Look below for the line with "## Glutamate in", and from there restate every line word for word until the entries end.

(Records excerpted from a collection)
== Segment start ==

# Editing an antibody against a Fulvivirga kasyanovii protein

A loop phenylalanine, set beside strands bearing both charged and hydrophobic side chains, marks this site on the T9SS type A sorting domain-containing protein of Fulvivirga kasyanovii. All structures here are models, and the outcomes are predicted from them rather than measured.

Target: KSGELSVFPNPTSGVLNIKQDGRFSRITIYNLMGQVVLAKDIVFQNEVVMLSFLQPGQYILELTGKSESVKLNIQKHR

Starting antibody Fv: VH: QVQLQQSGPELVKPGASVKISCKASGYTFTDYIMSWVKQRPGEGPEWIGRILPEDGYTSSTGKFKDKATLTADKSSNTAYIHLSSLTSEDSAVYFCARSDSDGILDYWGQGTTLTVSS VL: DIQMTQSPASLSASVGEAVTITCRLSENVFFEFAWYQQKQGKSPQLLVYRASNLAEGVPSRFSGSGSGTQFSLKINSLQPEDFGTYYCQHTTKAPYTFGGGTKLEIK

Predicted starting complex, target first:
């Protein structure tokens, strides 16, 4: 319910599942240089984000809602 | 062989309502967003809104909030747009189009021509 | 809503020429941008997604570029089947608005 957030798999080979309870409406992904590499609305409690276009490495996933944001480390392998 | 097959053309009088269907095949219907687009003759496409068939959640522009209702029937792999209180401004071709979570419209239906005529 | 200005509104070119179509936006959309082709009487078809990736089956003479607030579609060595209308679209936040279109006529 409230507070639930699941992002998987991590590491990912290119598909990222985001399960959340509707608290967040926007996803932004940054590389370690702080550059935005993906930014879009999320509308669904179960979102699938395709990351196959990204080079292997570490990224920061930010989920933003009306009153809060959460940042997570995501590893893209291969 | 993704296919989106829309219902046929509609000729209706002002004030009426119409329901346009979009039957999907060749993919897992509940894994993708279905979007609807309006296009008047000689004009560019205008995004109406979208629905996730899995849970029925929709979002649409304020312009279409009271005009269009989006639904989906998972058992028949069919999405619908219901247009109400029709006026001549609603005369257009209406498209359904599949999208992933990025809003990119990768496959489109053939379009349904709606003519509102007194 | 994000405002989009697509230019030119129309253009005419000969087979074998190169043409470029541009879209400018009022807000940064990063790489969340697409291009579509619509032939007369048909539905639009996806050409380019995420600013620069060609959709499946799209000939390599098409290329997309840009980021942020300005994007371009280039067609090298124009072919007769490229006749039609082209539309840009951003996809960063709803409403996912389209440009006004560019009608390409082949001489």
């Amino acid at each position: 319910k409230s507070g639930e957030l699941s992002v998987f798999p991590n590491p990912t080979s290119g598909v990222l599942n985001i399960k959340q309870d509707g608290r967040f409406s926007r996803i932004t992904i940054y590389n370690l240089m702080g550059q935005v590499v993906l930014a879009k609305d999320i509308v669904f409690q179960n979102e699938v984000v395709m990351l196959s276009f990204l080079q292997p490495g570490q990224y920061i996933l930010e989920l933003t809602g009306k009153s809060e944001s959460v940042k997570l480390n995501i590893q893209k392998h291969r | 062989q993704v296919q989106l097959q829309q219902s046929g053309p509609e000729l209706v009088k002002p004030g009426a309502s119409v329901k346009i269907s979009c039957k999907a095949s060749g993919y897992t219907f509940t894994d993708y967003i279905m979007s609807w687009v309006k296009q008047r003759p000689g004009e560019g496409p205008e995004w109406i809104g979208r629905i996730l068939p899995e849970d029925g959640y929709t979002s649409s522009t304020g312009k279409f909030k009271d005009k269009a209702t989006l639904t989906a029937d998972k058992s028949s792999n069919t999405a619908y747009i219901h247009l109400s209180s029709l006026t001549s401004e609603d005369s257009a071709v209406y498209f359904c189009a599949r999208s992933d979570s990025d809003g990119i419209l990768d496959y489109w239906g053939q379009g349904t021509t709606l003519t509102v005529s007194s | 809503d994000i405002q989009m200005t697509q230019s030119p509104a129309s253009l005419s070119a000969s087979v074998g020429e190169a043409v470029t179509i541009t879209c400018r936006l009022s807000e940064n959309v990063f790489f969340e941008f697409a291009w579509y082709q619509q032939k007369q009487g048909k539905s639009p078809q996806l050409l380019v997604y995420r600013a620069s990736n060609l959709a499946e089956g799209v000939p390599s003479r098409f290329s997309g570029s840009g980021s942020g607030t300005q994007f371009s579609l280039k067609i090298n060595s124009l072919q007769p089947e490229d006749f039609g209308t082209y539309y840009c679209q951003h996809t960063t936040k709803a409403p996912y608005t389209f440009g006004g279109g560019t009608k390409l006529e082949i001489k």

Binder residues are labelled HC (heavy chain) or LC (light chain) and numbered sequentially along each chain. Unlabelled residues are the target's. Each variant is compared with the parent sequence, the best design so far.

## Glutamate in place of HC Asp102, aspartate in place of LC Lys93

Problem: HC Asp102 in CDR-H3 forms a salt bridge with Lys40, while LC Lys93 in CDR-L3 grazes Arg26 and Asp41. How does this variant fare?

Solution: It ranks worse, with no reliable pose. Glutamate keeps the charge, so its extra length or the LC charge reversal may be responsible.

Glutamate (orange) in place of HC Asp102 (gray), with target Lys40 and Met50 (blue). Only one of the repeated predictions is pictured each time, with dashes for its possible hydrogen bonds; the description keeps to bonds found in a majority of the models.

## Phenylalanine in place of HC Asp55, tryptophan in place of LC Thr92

== Segment end ==

**Finished exercise:**
## Glutamate in place of HC Asp102, aspartate in place of LC Lys93

Problem: HC Asp102 in CDR-H3 forms a salt bridge with Lys40, while LC Lys93 in CDR-L3 grazes Arg26 and Asp41. How does this variant fare?

Solution: It ranks worse, with no reliable pose. Glutamate keeps the charge, so its extra length or the LC charge reversal may be responsible.

Glutamate (orange) in place of HC Asp102 (gray), with target Lys40 and Met50 (blue). Only one of the repeated predictions is pictured each time, with dashes for its possible hydrogen bonds; the description keeps to bonds found in a majority of the models.

## Phenylalanine in place of HC Asp55, tryptophan in place of LC Thr92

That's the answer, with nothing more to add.